Now, it still must be explained why Vico di Modesto and
the northern section of Vico del Farmacista (Figure
42), both demonstrably earlier than the Consolare
pavement, are in so much better shape than the western end of
Via delle Terme (Figure
43). While the fountain and this section of delle
Terme have no stratagraphic relationship, the presence of three
heavily eroded stepping stones set into this oldest pavement
is strong evidence.
The
existence of stepping-stones presupposes a nearly fluvial environment
in the street, which can only be provided by the constant overflow
of aqueduct fed fountains. Such an expectation of water is also
echoed in the tall curbs, which canalize the cambered street, themselves
punctuated by the drains of private dwellings (Figure
44) that spill out into the street. Thus, the fountains are the raison d’etre
of the stepping-stones, making the western surface of Via delle
Terme post aqueduct. At the same time, the unusual style of
construction and its poor state of preservation suggests that
this pavement is older than that found on other streets. For
these reasons, it appears we must now divide our century by
three.
It
is my opinion that it not only possible to date the resurfacing
events by their relationship to the fountains, but also to blame
the need for such resurfacing upon them as well! The unstoppable
flow of the aqueduct added an extra element, indeed a catalyst,
to the erosional environment of the street. Like spit on a whetstone,
the water honed the edges of the forming ruts. Moreover, compared
to the flow inside the aqueduct, the gradient of Pompeian streets
could generate a torrent, carrying abrasive elements down the
paths of least resistance, the ruts (Figure
45). This image of the street environment also
explains the significant iron staining associated with all forms
of wearing (Figure
46). Can it be that the famous wheel ruts are only
partially wheel made?
Still,
by most accounts, the aqueduct – like much of Pompeii - went
out of service after the earthquake of AD 62. So, the final
17 years had a reduced environment for erosion. However, the
removal of debris and arrival of materials for new construction
must have made up for this in the sheer volume of vehicles.

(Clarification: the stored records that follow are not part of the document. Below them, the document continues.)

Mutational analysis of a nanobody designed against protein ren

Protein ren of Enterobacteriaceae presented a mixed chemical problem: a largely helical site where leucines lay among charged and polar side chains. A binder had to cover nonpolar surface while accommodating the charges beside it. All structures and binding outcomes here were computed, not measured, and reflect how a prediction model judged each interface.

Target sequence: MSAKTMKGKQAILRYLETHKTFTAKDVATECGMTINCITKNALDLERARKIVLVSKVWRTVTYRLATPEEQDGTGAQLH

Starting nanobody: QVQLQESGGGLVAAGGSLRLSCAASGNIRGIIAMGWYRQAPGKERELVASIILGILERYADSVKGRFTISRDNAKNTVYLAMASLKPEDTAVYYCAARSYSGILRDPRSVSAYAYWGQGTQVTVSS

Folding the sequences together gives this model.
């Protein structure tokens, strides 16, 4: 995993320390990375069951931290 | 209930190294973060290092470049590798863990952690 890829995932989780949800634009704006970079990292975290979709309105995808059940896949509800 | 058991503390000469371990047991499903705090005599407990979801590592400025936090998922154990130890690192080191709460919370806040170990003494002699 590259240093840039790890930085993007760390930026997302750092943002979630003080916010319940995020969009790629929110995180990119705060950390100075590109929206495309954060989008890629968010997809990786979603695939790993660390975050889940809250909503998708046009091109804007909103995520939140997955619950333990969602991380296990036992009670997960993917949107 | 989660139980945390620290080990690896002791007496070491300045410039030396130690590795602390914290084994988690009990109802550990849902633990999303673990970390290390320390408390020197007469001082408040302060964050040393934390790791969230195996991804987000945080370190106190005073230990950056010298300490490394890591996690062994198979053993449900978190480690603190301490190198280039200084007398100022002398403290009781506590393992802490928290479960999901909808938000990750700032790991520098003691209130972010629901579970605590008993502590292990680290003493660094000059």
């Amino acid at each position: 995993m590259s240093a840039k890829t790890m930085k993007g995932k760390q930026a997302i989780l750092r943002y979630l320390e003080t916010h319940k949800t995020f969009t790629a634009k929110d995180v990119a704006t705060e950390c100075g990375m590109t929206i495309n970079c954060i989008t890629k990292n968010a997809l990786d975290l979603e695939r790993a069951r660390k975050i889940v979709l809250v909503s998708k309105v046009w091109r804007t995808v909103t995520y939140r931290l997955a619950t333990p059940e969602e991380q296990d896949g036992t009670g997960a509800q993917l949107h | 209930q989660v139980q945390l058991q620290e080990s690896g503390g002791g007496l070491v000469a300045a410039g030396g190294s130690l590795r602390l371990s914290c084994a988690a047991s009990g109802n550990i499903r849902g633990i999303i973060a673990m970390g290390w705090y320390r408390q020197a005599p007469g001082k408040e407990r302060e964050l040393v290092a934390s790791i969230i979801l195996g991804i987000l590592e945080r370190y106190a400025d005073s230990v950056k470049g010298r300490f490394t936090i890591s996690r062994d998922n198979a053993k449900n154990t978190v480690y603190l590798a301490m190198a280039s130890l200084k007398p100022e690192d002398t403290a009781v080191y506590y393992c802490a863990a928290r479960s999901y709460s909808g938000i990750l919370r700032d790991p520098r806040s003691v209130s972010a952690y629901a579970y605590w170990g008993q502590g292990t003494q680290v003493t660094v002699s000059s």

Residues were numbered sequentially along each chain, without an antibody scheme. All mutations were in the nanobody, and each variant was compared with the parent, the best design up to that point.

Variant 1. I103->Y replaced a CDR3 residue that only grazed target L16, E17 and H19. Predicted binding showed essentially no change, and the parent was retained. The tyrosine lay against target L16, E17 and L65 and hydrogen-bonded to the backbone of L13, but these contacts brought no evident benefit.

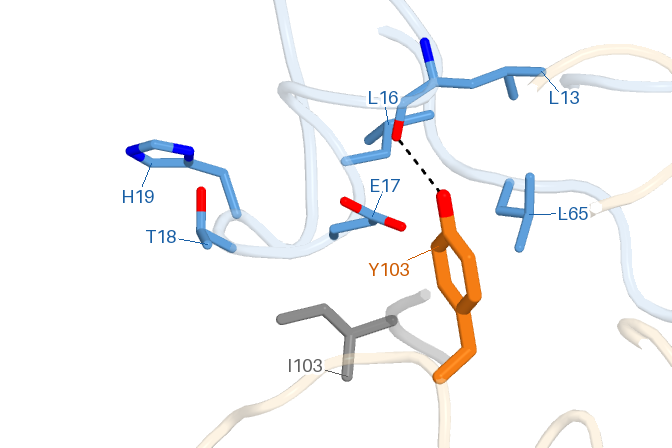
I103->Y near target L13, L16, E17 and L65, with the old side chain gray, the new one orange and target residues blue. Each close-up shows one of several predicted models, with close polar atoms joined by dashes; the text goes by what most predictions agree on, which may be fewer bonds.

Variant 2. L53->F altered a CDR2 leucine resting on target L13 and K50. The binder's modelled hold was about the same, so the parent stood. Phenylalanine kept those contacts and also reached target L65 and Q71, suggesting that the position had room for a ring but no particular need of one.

These facts must be taken into account when we look back to
the final state of Via Consolare. Since it was planned
to have two stepping-stones at its southern end (Figure
47), it must have been finished before the watershed
year of AD 62. Conversely, Via Consolare’s other relationships
give it a likely post quem of the mid 40’s AD.
The
picture presented by this evidence is one of a dynamic city
acting and reacting to stimuli both internal and external. It
is easy, in general, to imagine that Pompeii was once a living
city, bustling with the activities of daily life: cargo being
brought in, goods being transformed and consumed, and waste
being taken out. The importance of the present study, however,
is to give a sense of both specificity and familiarity to this
generalized urban existence. As a street was paved, worn out,
and repaved its condition created a new patterns of traffic
in the ancient city. Each new pattern impacted the daily existence
of a Pompeian beyond merely how they got into and out of the
city. All one needs to do is reminisce on the disruptions that
road construction and detours cause in our daily lives, especially
if one lives or works on the road being repaired. And, while
the archaeologist may not be impressed to learn that street
construction caused detour, the specific, datable, and tangible
effects this detour caused within the city that is the benchmark
for the study of Roman urbanism is impressive.